说到底李世也是你的儿子,即便是意外所生,那也是李氏血脉。
你居然任由他去定州,还是一个小小的云麾校尉,要是李世战死,那便是我李氏一族的笑话,会被其它家族笑死的。”
李牧之站起来,恭敬地道:“父亲大人教训的是。”
李怀远点点头:“嗯,你好自为之吧,这一次萧远山为了脱罪,给了李世偌大一个功劳,但要这功劳落到实处,却是要便宜萧远山了,所谓投桃,这一次我们便帮他一次。”
李牧之点头道:“父亲大人说得是,这一次只要萧远山无罪,那李世便只少要得一个振武校尉才能补偿我们才行。”
李怀远冷笑道:“牧之啊,你却是小瞧了萧家,这一次萧家为了拉拢我们,可是下了血本,我听说萧浩然可是保举李世为重组的常胜营主将,参将衔。”
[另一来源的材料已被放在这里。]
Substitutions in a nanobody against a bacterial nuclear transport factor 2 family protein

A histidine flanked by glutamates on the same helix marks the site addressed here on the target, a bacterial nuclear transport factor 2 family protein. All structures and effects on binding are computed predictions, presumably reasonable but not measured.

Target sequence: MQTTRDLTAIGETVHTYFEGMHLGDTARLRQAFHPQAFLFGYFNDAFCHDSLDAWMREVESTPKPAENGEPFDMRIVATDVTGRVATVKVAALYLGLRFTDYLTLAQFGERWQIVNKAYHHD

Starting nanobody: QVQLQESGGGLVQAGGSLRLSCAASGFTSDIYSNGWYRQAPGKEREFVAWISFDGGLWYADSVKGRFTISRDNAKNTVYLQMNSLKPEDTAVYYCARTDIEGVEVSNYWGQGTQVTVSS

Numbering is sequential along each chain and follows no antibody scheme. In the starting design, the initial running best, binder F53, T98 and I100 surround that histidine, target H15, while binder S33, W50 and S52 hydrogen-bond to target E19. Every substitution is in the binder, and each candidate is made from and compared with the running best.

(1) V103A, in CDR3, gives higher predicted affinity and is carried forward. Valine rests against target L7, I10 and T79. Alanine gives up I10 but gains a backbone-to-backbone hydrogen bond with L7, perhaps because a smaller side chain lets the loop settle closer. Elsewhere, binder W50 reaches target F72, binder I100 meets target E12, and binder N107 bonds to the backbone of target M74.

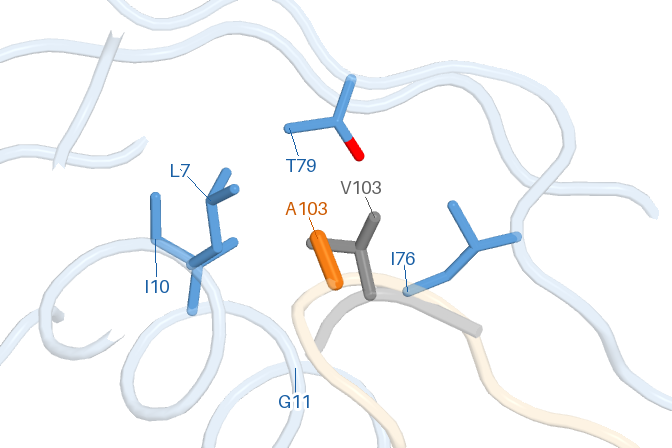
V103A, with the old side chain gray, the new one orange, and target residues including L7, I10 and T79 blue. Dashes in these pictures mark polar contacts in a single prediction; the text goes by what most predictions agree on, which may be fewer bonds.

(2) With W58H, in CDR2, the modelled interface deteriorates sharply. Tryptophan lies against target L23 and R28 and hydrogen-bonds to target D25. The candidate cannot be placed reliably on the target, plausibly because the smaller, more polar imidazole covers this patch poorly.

“啊!”李牧之不由一呆,“参将?可李世还刚满二十啊,哪有如此年轻的参将?”
李怀远哼道:“难为你还记得他刚满二十,我刚刚才知道这孩子离家已有五年,哼,十五岁就去从军,从一个大头兵升到云麾校尉,你可曾有过丝毫关注。
这一次要不是萧远山的奏章,我还蒙在鼓里。
我李家子孙,便算只有二十,又何曾做不得参将?
三万大军溃灭,只有这孩子夺得营旗而回,这翻功劳可大得很。”
又招来父亲一顿臭骂,李牧之脸都黑了,低头道:“是。”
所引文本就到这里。